Background and importance Chemicals are subject to mandatory requirements for hazardous substances (GHS; Globally Harmonized System of Classification and Labelling of Chemicals). By contrast, references to measures to protect hospital staff from the hazardous aspects of drugs such as cancerogenicity, mutagenicity or reproductive toxicity (CMR) in the summaries of product characteristics (SPCs) are meagre; intuitive concepts for nurses in a hospital are scarce.
Aim and objectives The aim of this project was first to establish a concept, which assessed the hazards to staff while handling CMR-drugs and second to define appropriate measures based on this, which minimise the exposure to substances with CMR-potential.

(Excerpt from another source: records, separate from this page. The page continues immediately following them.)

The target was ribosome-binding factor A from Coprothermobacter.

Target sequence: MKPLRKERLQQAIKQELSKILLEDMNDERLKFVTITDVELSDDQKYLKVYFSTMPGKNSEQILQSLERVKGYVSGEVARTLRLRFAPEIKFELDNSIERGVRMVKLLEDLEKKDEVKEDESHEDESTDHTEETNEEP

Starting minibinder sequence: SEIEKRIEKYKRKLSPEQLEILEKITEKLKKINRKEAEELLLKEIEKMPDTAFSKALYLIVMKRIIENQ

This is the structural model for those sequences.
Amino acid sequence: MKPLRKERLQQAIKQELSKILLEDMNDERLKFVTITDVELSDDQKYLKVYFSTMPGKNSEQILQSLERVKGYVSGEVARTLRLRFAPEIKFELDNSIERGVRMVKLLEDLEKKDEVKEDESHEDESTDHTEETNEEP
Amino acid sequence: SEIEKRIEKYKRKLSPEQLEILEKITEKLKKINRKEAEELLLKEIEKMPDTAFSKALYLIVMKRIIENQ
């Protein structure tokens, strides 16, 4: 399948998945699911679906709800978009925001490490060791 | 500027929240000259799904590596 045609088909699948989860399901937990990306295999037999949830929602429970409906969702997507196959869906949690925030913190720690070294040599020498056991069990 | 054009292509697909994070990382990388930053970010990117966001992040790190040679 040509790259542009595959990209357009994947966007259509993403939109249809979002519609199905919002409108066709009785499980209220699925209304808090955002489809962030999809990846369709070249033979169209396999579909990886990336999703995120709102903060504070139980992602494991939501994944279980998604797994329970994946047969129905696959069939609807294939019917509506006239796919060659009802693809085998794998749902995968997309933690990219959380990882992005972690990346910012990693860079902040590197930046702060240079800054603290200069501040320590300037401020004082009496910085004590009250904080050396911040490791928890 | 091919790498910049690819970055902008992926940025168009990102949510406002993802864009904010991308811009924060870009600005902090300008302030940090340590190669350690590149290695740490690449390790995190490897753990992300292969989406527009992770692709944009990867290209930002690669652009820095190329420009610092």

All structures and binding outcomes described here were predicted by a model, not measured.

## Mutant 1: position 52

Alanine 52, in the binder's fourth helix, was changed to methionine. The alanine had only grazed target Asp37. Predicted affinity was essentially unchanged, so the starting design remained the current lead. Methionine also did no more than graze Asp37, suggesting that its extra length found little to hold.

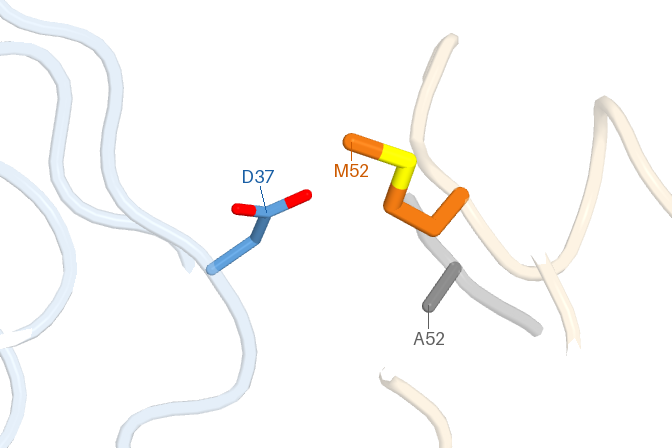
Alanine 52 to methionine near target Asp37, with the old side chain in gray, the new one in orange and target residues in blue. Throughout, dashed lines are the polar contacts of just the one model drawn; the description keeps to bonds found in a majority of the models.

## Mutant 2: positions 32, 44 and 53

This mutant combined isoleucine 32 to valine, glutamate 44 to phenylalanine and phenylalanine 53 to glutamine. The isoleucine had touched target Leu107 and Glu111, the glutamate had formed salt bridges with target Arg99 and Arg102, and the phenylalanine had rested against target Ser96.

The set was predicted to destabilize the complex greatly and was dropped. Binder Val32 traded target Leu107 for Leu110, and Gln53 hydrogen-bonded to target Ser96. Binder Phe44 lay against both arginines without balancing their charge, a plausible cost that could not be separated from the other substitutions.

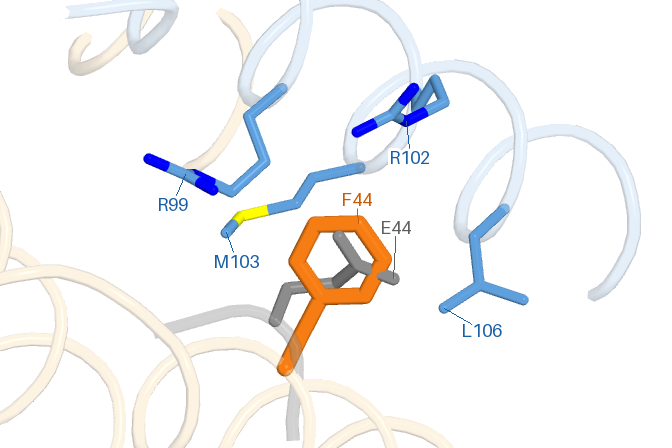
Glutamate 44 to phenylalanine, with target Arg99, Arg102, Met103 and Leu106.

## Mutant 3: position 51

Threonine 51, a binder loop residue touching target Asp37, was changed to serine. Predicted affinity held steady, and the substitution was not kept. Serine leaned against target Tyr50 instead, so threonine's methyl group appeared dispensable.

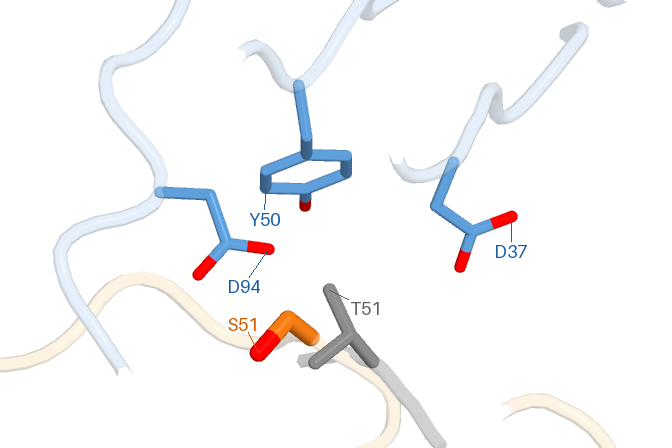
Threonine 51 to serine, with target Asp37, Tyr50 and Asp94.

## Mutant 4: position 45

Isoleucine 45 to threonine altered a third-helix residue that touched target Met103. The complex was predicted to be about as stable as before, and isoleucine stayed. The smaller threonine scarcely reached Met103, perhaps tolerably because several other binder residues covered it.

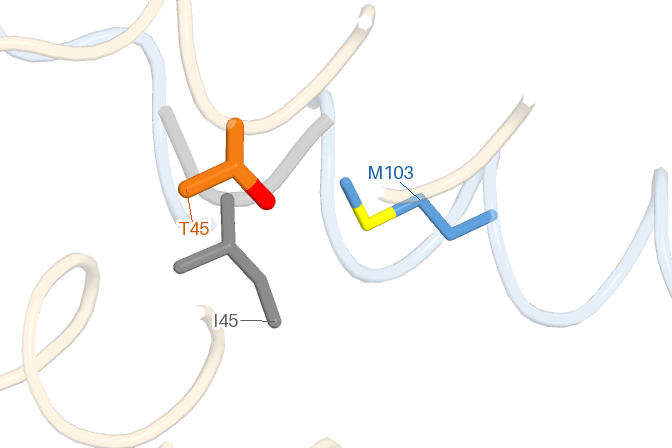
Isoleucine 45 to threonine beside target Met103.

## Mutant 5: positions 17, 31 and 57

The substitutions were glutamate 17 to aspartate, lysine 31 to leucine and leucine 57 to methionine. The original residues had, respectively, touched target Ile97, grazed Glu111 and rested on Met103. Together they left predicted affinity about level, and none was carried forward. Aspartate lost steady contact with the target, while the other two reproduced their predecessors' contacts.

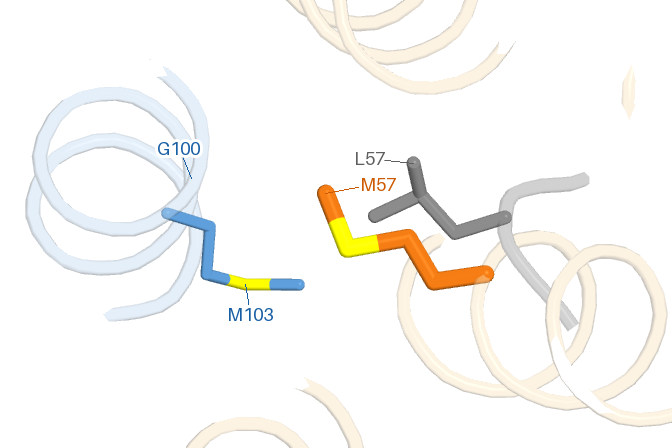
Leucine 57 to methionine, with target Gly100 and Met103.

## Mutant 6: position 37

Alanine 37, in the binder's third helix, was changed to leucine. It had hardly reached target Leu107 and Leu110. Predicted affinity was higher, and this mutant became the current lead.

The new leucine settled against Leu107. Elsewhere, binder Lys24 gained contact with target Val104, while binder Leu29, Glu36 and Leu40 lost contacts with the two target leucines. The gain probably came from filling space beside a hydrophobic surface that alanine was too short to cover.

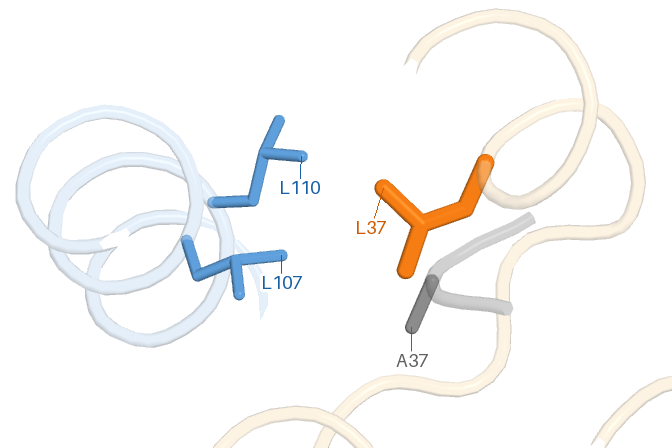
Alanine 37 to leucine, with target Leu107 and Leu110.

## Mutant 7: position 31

Materials and methods To achieve this, an assessment of the intrinsic risk potential of the substances used therapeutically in the hospital was conducted (1; 2). After this, the activities using the different dosage forms of CMR-drugs were evaluated and measures for exposure minimisation were specified accordingly.
Results The drugs with CMR-potential have been marked in the drug administration guides provided by the hospital pharmacy of the hospital pharmacy. Additionally, the activities, paired with the diverse dosage forms, have been classified in risk categories from 1 (highest) to 6 (lowest) (own classification; presented as pyramid and flow-chart).
Measures to minimise the risk for staff while handling CMR-drugs were specified according to the STOP principle: substitution, technical/organisational/personal protection measures. The latter are dependent on the classification of the ‘dosage form/activity’ in the risk categories determined by the hospital pharmacy.
Conclusion and relevance This procedure for the risk assessment of drugs with CMR-potential and the introduction of safety measures depending on the classification of dosage form/activity in risk categories results in a minimisation of the risk to staff while handling these drugs. The risk, which is per definition the product of the risk potential and exposure, tends towards zero with the introduced measures.
References and/or acknowledgements We thank E Whittome for the very helpful translation of this abstract and B Kissling and P Massarotto for the intense discussions.